Question

(a) Briefly explain Einstein’s photoelectric equation.
(b) Four metals with their work functions are listed below:
K = 2.3 eV, Na = 2.75 eV, Mo = 4.17 eV, Ni = 5.15 eV.
The radiation of wavelength 330 nm from a laser source placed 1 m away, falls on these metals.
Which of these metals will not show photoelectric emission?
What will happen if the laser source is brought closer to a distance of 50 cm?

Hint:

Photon energy depends only on wavelength (\( E = \frac{hc}{\lambda} \)), not on distance or intensity. Only metals with \( E \geq \phi \) will emit electrons.

Answer 1

(a) Einstein’s Photoelectric Equation: Einstein explained the photoelectric effect using quantum theory. He proposed that light consists of photons, each with energy: \[ E = h\nu = \frac{hc}{\lambda} \] When a photon strikes a metal surface, it transfers energy to an electron. If this energy exceeds the work function \( \phi \), the electron is emitted.
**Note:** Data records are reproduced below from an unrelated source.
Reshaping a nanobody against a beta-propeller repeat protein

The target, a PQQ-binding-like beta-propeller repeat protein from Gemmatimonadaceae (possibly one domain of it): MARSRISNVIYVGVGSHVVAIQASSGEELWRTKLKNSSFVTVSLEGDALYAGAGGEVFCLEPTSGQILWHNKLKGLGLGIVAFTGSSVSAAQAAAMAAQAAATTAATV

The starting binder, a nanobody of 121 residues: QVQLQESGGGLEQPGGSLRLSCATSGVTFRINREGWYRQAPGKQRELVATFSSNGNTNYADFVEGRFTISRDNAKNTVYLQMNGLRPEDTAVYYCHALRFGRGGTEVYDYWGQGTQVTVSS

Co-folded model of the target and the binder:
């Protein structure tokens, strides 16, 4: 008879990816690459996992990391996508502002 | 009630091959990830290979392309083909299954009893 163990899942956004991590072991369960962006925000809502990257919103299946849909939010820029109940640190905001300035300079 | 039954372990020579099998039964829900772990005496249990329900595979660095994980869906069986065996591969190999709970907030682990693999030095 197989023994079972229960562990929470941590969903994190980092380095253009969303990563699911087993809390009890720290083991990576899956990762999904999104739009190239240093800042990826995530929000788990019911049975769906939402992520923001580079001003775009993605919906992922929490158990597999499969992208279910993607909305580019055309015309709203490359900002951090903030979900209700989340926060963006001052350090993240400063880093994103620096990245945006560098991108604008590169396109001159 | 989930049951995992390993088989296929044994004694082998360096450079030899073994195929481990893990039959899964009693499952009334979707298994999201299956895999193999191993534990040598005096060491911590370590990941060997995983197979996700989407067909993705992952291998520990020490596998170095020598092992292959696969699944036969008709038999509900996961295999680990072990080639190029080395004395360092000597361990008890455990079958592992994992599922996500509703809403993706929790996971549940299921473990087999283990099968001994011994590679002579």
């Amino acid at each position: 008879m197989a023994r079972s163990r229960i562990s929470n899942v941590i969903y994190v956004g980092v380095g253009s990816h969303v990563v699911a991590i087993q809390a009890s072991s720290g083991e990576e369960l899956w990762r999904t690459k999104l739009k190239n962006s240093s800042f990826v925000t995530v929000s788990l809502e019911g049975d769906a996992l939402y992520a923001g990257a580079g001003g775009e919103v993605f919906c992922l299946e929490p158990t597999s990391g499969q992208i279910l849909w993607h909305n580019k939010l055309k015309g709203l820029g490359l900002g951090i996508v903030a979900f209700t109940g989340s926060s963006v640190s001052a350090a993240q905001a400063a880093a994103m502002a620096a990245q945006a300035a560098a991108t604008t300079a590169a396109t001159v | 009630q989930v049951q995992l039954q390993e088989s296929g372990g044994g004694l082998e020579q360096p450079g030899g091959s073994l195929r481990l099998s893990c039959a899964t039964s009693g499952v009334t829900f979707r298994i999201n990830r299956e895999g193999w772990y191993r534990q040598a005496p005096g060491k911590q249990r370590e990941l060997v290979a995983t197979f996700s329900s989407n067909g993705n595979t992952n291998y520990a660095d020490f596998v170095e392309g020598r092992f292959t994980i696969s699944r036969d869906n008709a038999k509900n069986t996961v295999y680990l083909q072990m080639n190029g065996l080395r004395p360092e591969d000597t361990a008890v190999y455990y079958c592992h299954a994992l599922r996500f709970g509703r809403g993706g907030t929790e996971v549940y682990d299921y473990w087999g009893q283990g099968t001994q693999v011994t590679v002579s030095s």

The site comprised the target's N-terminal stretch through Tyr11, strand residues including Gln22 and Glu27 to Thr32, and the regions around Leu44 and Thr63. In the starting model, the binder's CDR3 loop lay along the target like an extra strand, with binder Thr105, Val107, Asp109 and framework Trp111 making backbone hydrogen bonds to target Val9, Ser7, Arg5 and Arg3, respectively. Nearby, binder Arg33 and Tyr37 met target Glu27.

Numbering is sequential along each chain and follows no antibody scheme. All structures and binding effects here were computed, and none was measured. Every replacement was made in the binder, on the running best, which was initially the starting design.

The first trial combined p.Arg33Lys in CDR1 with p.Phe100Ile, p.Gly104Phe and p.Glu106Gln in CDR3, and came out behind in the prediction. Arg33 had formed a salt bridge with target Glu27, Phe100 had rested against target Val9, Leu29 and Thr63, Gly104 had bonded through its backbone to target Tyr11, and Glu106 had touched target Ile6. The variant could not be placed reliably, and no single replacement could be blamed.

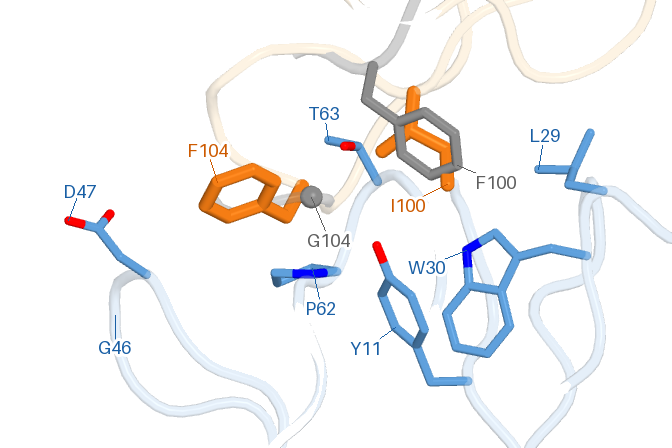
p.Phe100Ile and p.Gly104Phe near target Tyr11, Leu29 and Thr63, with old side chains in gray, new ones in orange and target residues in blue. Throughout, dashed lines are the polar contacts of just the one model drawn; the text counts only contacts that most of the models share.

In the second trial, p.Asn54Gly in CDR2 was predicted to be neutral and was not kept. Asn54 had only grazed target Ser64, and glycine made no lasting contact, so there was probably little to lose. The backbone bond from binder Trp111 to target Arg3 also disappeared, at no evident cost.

Einstein's equation: \[ h\nu = \phi + K_{\text{max}} \Rightarrow K_{\text{max}} = h\nu - \phi \] where: - \( h \) = Planck’s constant, - \( \nu \) = frequency of incident light, - \( \phi \) = work function, - \( K_{\text{max}} \) = maximum kinetic energy of photoelectrons. (b) Step-by-step Analysis: Given: \[ \lambda = 330\,\text{nm} = 330 \times 10^{-9}\,\text{m}, \quad h = 6.626 \times 10^{-34}, \quad c = 3 \times 10^8 \] Energy of one photon: \[ E = \frac{hc}{\lambda} = \frac{6.626 \times 10^{-34} \times 3 \times 10^8}{330 \times 10^{-9}} \approx 6.02 \times 10^{-19}\,\text{J} \] Convert to eV: \[ E = \frac{6.02 \times 10^{-19}}{1.6 \times 10^{-19}} \approx 3.76\,\text{eV} \] Compare with work functions: \begin{itemize} \item K = 2.3 eV less than 3.76 → Emission occurs \item Na = 2.75 eV less than 3.76 → Emission occurs \item Mo = 4.17 eV greater than 3.76 → No emission \item Ni = 5.15 eV greater than 3.76 → No emission \end{itemize} Conclusion: - Metals Mo and Ni will not show photoelectric emission. Effect of decreasing distance (from 1 m to 0.5 m): - Intensity increases (since intensity \( \propto \frac{1}{r^2} \)), - Number of emitted electrons increases (for those metals already emitting), - \textit{But} photon energy remains the same, - So Mo and Ni still will not emit electrons (since energy \(<\phi \)).